Harding (1987) furthers the issue of diversity, suggesting that a woman may have diverse experiences of ‘being a woman’ depending on various roles she adopts throughout her life. Referring to herself and her colleagues, for example, she indicates that one’s experiences as a mother and as a scientist can be contradictory, and this very contradiction between different identities of women is a rich resource for feminist research (see also Chapter 2 for the complexity, diversity and multiplicity of gender).

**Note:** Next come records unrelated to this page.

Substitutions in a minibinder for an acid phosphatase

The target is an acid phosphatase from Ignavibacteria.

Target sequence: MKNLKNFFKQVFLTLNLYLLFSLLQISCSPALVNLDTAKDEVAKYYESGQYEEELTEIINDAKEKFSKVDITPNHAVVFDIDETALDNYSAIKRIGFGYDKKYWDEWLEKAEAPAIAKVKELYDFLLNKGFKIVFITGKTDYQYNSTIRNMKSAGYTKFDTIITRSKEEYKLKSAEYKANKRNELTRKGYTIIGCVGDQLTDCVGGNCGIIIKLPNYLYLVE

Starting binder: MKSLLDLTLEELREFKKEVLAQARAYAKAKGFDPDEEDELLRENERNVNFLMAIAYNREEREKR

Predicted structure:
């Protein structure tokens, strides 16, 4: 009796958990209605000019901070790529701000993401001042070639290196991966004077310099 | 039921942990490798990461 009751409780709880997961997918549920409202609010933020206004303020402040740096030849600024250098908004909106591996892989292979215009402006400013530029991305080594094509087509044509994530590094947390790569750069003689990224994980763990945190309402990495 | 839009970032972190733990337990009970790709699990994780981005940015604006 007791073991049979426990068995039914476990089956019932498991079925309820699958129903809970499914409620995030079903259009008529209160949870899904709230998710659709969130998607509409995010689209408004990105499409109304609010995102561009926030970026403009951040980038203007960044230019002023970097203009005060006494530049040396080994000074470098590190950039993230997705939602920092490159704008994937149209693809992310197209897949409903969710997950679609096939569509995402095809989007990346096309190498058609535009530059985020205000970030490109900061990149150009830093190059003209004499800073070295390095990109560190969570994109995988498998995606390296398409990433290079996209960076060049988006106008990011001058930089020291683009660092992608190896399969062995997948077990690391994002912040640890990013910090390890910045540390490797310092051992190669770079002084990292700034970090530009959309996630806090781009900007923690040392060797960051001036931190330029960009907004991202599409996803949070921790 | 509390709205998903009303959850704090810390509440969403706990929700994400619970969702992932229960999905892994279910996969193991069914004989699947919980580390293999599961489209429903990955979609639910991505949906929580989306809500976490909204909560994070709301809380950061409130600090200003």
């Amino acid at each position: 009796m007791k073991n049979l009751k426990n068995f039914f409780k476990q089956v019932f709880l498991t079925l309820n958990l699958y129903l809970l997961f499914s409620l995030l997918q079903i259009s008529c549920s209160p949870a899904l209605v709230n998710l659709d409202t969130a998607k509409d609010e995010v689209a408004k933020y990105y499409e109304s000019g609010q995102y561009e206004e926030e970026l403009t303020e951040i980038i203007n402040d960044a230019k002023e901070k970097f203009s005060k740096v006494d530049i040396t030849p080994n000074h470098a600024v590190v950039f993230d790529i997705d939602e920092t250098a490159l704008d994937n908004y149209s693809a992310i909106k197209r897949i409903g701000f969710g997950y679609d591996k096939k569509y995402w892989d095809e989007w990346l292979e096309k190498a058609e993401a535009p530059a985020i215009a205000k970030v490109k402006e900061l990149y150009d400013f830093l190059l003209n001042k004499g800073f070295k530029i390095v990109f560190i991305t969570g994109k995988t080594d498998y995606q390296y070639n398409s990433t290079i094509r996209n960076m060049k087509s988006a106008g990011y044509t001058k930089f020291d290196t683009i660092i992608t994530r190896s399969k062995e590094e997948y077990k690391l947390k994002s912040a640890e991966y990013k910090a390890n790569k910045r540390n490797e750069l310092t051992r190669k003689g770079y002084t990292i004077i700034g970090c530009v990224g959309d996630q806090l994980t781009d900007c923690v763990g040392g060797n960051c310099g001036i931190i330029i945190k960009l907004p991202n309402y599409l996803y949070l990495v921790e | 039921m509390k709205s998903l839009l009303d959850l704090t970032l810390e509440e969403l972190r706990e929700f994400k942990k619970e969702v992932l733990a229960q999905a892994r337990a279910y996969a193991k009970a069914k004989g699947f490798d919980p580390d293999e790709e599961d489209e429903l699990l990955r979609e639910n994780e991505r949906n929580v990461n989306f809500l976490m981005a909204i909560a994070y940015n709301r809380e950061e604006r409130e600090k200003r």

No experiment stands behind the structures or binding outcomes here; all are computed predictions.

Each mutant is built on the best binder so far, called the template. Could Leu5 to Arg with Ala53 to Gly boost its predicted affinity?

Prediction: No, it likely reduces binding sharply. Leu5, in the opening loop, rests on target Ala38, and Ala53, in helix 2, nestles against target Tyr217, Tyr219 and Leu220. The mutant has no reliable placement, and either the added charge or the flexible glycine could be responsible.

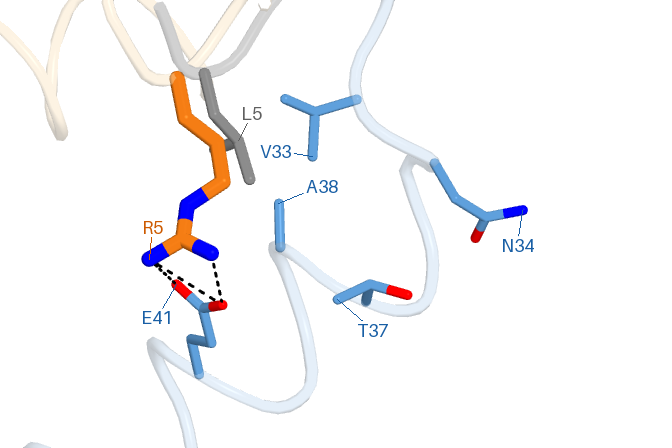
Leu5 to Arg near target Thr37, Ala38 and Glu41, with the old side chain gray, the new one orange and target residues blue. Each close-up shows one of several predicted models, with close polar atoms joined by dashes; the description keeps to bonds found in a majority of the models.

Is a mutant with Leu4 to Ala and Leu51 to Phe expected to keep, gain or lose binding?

Although the early feminist research focused on women’s experiences due to their invisibility both as the researcher and the researched, later studies have recognised the relevance of men’s experiences to understanding the gendered life (Campbell 2003; Gelsthorpe 1992; Maynard 2004). For example, in their study on domestic violence, Anderson and Umberson (2004) examine men’s accounts in order to understand how these men construct masculine identities through the practice of violence towards their female partners. This is feminist research, asking feminist questions, but to men about masculinity. As Hesse-Biber and Leckenby (2004, 214) argue, “just as adding women into research does not make it feminist, feminist research may not have women as its subject.”
Men’s experiences, in addition to women’s, are being recently utilised in both feminist technology and feminist organisation studies in order to understand the gendered aspects of work life (see the review of these fields in Section 2.1.2 in Chapter2, also see Murgia and Poggio 2009). For example, a number of studies done on non-traditional occupations show that whereas being minority causes women to experience isolation and negative stereotyping (Kanter 1977), it can bring positive career outcomes to men in such occupations, i.e. they are encouraged to apply for promotion and dominate the top management despite their small representation in the profession (Cross and Bagilhole 2002; Evans 1997; Simpson 2004). These studies demonstrate how studying men in non-traditional occupations in addition to women enables us to see such contrasting situations, which would have been overlooked otherwise. In another study, Lie (1995, 379) argues that since technical developments and implementations at work are dominated by men, “women’s experiences with technology are in many ways ‘created in the image of man’.” She suggests that in order to understand these experiences feminist researchers also need to study men and masculinities.
Sharing this position, my research utilises both male and female industrial designers’ personal experiences in order to understand in what ways and to what extent they consider gender relevant, and what other complicating factors it intersects, in their work lives. In doing this, I operationalise my interpretation of the gender triad, which I discussed in Chapter 2 and at the beginning of this chapter, examining how these experiences are gendered by first, the construction of symbolic associations and ideal images regarding the industrial designer’s work; second, structural divisions and hierarchies in the workplace; and third, the social relations between industrial designers and other workers, such as engineers (as discussed in Chapter 3), production workers (as discussed in Chapter 4) and others that may appear in the analysis of these experiences.